■ **Data to examine**:
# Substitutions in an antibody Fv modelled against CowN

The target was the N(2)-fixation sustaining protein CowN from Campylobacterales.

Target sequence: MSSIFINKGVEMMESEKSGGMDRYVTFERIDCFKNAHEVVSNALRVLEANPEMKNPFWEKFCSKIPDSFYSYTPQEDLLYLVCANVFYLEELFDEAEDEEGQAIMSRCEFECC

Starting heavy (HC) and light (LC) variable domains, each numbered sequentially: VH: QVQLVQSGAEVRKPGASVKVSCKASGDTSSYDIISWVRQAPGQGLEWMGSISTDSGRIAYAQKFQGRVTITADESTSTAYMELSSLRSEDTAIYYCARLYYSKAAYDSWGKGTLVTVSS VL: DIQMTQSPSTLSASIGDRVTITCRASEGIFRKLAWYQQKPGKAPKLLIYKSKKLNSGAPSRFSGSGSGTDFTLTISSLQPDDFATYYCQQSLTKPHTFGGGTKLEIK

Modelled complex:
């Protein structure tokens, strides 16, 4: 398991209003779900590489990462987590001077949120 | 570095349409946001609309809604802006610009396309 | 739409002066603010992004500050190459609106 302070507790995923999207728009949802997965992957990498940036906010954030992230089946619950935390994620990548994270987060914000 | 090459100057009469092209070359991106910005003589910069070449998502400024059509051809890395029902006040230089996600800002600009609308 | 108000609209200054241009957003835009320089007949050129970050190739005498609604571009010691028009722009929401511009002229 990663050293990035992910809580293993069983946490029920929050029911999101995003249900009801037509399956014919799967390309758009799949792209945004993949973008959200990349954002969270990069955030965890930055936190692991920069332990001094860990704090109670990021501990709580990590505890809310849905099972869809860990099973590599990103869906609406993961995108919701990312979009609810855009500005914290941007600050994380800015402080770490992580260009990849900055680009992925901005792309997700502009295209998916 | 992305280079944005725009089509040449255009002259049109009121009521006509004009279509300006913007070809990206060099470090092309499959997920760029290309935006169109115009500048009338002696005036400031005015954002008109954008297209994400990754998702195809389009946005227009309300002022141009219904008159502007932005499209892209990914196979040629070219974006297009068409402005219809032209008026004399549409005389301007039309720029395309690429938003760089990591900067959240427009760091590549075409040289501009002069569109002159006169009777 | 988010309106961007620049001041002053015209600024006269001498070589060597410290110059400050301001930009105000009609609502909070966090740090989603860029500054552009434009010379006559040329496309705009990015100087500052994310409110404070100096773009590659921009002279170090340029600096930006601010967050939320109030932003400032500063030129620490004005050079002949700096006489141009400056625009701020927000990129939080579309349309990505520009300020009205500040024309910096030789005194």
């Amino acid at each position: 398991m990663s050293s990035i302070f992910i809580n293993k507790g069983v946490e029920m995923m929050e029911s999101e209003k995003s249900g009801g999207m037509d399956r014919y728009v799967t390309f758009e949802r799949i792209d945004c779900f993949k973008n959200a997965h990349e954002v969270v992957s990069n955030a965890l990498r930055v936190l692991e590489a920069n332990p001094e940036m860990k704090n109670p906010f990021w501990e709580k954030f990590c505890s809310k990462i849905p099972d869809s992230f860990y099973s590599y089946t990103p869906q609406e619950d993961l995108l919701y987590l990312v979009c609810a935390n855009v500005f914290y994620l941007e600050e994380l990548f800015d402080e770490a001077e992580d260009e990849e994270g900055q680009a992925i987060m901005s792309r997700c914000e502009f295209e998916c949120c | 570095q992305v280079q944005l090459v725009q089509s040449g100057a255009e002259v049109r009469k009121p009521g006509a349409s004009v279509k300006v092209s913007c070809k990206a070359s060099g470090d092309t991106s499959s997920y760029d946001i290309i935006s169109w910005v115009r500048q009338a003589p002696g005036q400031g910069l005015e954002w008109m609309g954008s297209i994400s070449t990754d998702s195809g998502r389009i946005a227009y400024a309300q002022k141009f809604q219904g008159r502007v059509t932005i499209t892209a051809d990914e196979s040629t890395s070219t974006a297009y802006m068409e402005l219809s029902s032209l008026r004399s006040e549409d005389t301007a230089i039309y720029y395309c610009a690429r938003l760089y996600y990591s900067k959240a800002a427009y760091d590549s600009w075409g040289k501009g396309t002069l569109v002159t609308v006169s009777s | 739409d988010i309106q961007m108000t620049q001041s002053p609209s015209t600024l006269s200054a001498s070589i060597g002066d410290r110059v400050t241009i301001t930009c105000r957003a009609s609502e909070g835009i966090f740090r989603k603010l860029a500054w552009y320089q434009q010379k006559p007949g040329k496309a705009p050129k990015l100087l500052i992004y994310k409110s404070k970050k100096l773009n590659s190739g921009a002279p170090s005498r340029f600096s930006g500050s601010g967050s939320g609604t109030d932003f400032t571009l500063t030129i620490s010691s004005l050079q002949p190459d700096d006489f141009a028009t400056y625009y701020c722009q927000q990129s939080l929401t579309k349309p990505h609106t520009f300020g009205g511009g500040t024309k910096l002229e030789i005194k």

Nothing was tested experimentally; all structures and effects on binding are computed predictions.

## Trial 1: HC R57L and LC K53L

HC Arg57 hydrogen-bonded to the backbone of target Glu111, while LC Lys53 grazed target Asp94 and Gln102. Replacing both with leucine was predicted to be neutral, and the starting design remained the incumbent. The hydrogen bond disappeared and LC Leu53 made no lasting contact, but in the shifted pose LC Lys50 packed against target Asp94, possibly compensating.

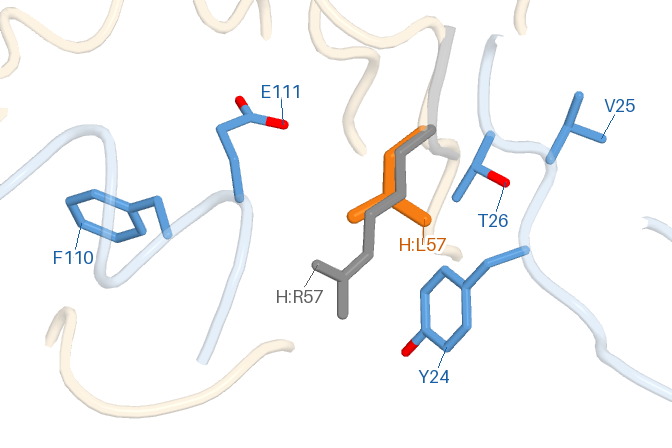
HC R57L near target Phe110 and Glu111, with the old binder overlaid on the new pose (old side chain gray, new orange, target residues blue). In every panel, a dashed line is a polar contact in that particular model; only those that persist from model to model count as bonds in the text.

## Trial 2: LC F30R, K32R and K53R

■ **Assigned task**: Omit the pictures, then quote the rest of the material above exactly.

■ **Completed exercise**:
# Substitutions in an antibody Fv modelled against CowN

The target was the N(2)-fixation sustaining protein CowN from Campylobacterales.

Target sequence: MSSIFINKGVEMMESEKSGGMDRYVTFERIDCFKNAHEVVSNALRVLEANPEMKNPFWEKFCSKIPDSFYSYTPQEDLLYLVCANVFYLEELFDEAEDEEGQAIMSRCEFECC

Starting heavy (HC) and light (LC) variable domains, each numbered sequentially: VH: QVQLVQSGAEVRKPGASVKVSCKASGDTSSYDIISWVRQAPGQGLEWMGSISTDSGRIAYAQKFQGRVTITADESTSTAYMELSSLRSEDTAIYYCARLYYSKAAYDSWGKGTLVTVSS VL: DIQMTQSPSTLSASIGDRVTITCRASEGIFRKLAWYQQKPGKAPKLLIYKSKKLNSGAPSRFSGSGSGTDFTLTISSLQPDDFATYYCQQSLTKPHTFGGGTKLEIK

Modelled complex:
């Protein structure tokens, strides 16, 4: 398991209003779900590489990462987590001077949120 | 570095349409946001609309809604802006610009396309 | 739409002066603010992004500050190459609106 302070507790995923999207728009949802997965992957990498940036906010954030992230089946619950935390994620990548994270987060914000 | 090459100057009469092209070359991106910005003589910069070449998502400024059509051809890395029902006040230089996600800002600009609308 | 108000609209200054241009957003835009320089007949050129970050190739005498609604571009010691028009722009929401511009002229 990663050293990035992910809580293993069983946490029920929050029911999101995003249900009801037509399956014919799967390309758009799949792209945004993949973008959200990349954002969270990069955030965890930055936190692991920069332990001094860990704090109670990021501990709580990590505890809310849905099972869809860990099973590599990103869906609406993961995108919701990312979009609810855009500005914290941007600050994380800015402080770490992580260009990849900055680009992925901005792309997700502009295209998916 | 992305280079944005725009089509040449255009002259049109009121009521006509004009279509300006913007070809990206060099470090092309499959997920760029290309935006169109115009500048009338002696005036400031005015954002008109954008297209994400990754998702195809389009946005227009309300002022141009219904008159502007932005499209892209990914196979040629070219974006297009068409402005219809032209008026004399549409005389301007039309720029395309690429938003760089990591900067959240427009760091590549075409040289501009002069569109002159006169009777 | 988010309106961007620049001041002053015209600024006269001498070589060597410290110059400050301001930009105000009609609502909070966090740090989603860029500054552009434009010379006559040329496309705009990015100087500052994310409110404070100096773009590659921009002279170090340029600096930006601010967050939320109030932003400032500063030129620490004005050079002949700096006489141009400056625009701020927000990129939080579309349309990505520009300020009205500040024309910096030789005194």
């Amino acid at each position: 398991m990663s050293s990035i302070f992910i809580n293993k507790g069983v946490e029920m995923m929050e029911s999101e209003k995003s249900g009801g999207m037509d399956r014919y728009v799967t390309f758009e949802r799949i792209d945004c779900f993949k973008n959200a997965h990349e954002v969270v992957s990069n955030a965890l990498r930055v936190l692991e590489a920069n332990p001094e940036m860990k704090n109670p906010f990021w501990e709580k954030f990590c505890s809310k990462i849905p099972d869809s992230f860990y099973s590599y089946t990103p869906q609406e619950d993961l995108l919701y987590l990312v979009c609810a935390n855009v500005f914290y994620l941007e600050e994380l990548f800015d402080e770490a001077e992580d260009e990849e994270g900055q680009a992925i987060m901005s792309r997700c914000e502009f295209e998916c949120c | 570095q992305v280079q944005l090459v725009q089509s040449g100057a255009e002259v049109r009469k009121p009521g006509a349409s004009v279509k300006v092209s913007c070809k990206a070359s060099g470090d092309t991106s499959s997920y760029d946001i290309i935006s169109w910005v115009r500048q009338a003589p002696g005036q400031g910069l005015e954002w008109m609309g954008s297209i994400s070449t990754d998702s195809g998502r389009i946005a227009y400024a309300q002022k141009f809604q219904g008159r502007v059509t932005i499209t892209a051809d990914e196979s040629t890395s070219t974006a297009y802006m068409e402005l219809s029902s032209l008026r004399s006040e549409d005389t301007a230089i039309y720029y395309c610009a690429r938003l760089y996600y990591s900067k959240a800002a427009y760091d590549s600009w075409g040289k501009g396309t002069l569109v002159t609308v006169s009777s | 739409d988010i309106q961007m108000t620049q001041s002053p609209s015209t600024l006269s200054a001498s070589i060597g002066d410290r110059v400050t241009i301001t930009c105000r957003a009609s609502e909070g835009i966090f740090r989603k603010l860029a500054w552009y320089q434009q010379k006559p007949g040329k496309a705009p050129k990015l100087l500052i992004y994310k409110s404070k970050k100096l773009n590659s190739g921009a002279p170090s005498r340029f600096s930006g500050s601010g967050s939320g609604t109030d932003f400032t571009l500063t030129i620490s010691s004005l050079q002949p190459d700096d006489f141009a028009t400056y625009y701020c722009q927000q990129s939080l929401t579309k349309p990505h609106t520009f300020g009205g511009g500040t024309k910096l002229e030789i005194k």

Nothing was tested experimentally; all structures and effects on binding are computed predictions.

## Trial 1: HC R57L and LC K53L

HC Arg57 hydrogen-bonded to the backbone of target Glu111, while LC Lys53 grazed target Asp94 and Gln102. Replacing both with leucine was predicted to be neutral, and the starting design remained the incumbent. The hydrogen bond disappeared and LC Leu53 made no lasting contact, but in the shifted pose LC Lys50 packed against target Asp94, possibly compensating.

HC R57L near target Phe110 and Glu111, with the old binder overlaid on the new pose (old side chain gray, new orange, target residues blue). In every panel, a dashed line is a polar contact in that particular model; only those that persist from model to model count as bonds in the text.

## Trial 2: LC F30R, K32R and K53R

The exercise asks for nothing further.